:: Activity ::
Read the lines below. Copy out any that hold the string "sequence".

[Source data]
§ §

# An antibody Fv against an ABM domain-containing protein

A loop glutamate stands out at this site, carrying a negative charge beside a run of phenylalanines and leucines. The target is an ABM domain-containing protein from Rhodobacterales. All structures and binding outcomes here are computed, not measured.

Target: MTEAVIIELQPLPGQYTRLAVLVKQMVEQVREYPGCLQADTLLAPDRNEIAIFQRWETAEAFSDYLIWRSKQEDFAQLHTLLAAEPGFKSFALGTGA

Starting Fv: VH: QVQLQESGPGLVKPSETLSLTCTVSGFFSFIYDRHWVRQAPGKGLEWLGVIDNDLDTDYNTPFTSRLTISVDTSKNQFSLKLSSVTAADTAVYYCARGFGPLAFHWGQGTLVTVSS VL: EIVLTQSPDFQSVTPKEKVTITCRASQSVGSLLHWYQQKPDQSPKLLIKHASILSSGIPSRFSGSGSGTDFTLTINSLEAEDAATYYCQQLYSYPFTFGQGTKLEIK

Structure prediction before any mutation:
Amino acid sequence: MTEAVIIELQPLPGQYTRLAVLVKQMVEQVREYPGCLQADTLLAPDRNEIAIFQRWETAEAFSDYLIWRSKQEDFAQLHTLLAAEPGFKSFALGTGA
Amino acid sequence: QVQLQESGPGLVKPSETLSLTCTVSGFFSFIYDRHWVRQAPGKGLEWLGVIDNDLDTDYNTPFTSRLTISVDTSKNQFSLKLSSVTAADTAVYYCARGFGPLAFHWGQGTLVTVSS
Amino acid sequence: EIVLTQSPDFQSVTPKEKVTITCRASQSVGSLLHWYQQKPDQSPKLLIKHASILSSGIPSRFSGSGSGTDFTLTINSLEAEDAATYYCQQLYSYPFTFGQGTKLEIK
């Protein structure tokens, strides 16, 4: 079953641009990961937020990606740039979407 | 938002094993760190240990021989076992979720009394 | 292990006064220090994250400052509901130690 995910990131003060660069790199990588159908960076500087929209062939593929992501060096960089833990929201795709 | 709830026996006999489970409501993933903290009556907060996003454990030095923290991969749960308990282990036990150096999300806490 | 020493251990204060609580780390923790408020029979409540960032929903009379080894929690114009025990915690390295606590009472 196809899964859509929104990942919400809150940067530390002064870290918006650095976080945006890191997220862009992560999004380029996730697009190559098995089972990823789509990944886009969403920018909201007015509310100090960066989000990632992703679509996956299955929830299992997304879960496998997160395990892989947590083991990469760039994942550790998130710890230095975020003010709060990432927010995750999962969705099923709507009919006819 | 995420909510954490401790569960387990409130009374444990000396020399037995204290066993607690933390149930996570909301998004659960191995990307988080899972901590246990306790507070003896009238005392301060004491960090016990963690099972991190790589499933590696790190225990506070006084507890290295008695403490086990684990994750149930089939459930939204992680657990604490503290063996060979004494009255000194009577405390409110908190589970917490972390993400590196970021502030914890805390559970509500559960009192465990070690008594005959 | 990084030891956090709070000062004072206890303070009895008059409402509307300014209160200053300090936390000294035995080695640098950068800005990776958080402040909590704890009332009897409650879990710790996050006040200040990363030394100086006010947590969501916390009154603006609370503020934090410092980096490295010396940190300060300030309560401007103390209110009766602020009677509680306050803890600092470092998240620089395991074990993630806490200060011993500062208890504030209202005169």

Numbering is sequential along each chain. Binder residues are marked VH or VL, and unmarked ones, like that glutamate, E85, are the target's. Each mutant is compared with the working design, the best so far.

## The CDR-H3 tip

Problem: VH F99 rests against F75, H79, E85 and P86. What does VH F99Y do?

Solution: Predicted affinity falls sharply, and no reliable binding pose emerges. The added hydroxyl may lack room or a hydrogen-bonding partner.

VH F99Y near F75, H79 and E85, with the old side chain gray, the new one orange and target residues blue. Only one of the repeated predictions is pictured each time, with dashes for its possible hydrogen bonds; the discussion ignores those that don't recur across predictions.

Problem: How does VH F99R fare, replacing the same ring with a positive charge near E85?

§ §

:: Answer box ::
Amino acid sequence: MTEAVIIELQPLPGQYTRLAVLVKQMVEQVREYPGCLQADTLLAPDRNEIAIFQRWETAEAFSDYLIWRSKQEDFAQLHTLLAAEPGFKSFALGTGA
Amino acid sequence: QVQLQESGPGLVKPSETLSLTCTVSGFFSFIYDRHWVRQAPGKGLEWLGVIDNDLDTDYNTPFTSRLTISVDTSKNQFSLKLSSVTAADTAVYYCARGFGPLAFHWGQGTLVTVSS
Amino acid sequence: EIVLTQSPDFQSVTPKEKVTITCRASQSVGSLLHWYQQKPDQSPKLLIKHASILSSGIPSRFSGSGSGTDFTLTINSLEAEDAATYYCQQLYSYPFTFGQGTKLEIK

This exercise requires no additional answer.